Spatial and temporal dynamics of water flow and solute transport in a heterogeneous glacial till: The application of high-resolution profiles of δ18O and δ2H in pore waters

The heterogeneity and dynamic of water flow and solute transport processes were investigated in the upper 6 m of a surficial, glacial till in southern Saskatchewan, Canada. Continuous core samples from three vertical sites located over a maximum spatial distance of 65 m were collected and analyzed for particle size distribution, porosity, and water content. High-resolution (0.2 m) profiles of δ18O and δ2H in pore waters were also measured for the three sites on a seasonal basis. Depth profiles of all measured parameters indicate highly heterogeneous structures in the upper 6 m.
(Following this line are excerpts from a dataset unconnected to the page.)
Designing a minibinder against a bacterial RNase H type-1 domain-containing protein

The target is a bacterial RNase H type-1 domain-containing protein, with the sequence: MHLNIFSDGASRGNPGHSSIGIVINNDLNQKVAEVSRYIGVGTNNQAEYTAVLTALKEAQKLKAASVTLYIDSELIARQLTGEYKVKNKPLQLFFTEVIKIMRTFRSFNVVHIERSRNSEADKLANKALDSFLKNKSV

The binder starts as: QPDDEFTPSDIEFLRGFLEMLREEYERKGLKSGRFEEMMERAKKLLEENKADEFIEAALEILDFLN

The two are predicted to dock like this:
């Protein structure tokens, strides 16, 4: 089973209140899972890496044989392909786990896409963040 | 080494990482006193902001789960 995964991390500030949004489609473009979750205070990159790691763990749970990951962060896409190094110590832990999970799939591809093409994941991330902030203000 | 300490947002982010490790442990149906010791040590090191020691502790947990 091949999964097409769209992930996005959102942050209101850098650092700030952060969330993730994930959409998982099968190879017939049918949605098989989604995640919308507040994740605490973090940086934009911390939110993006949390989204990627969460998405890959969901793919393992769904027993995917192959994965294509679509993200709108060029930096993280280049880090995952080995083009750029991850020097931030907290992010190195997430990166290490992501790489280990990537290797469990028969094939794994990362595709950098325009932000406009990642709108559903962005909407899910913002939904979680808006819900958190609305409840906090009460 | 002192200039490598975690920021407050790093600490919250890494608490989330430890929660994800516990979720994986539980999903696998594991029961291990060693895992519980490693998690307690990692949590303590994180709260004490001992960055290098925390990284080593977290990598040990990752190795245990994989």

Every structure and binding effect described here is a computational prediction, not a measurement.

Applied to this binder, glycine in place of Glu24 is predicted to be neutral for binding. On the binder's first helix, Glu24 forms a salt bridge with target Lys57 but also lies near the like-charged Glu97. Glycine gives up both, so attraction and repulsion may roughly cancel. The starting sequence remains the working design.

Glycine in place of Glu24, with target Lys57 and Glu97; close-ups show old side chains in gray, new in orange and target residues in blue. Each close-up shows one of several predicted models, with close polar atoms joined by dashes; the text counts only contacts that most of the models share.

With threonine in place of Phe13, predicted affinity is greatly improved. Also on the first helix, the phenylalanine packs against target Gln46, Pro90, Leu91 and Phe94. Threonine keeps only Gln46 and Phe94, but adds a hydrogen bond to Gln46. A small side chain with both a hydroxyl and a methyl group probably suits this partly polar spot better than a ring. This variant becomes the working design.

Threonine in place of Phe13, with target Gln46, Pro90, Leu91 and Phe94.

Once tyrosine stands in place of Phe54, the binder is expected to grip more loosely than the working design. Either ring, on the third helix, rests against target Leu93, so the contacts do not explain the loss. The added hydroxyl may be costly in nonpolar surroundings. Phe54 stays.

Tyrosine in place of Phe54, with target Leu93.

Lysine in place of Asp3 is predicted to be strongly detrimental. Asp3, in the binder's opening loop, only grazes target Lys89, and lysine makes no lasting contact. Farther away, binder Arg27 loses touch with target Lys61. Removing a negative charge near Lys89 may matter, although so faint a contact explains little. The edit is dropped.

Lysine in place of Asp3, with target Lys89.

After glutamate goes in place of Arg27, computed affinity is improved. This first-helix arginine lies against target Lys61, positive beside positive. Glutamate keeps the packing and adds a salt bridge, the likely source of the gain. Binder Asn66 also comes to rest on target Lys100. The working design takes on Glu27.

In two coreholes, depleted water isotopes measured at different depths below ground (0.7 and 3 m) were in the range of winter precipitation values, suggesting preferential flow of meltwater in spring accompanied by a rising water table. A one-dimensional equilibrium flow and transport model failed to simulate the isotope-depth distributions with depleted winter values, and could not reproduce the measured values even when accounting for vertical, preferential flow. A conceptual model was created, based on the consistency of all measured data and assuming preferential lateral flow as the controlling flow and transport mechanism after snowmelt. In the model, water from surface runoff (after snowmelt) drains into an ephemeral depression that crosses the study site. As this water infiltrates, it forms a water table mound that slowly propagates away from the depression. As the water table propagates outwards, dynamic vertical flow processes result in net upward and downward fluxes.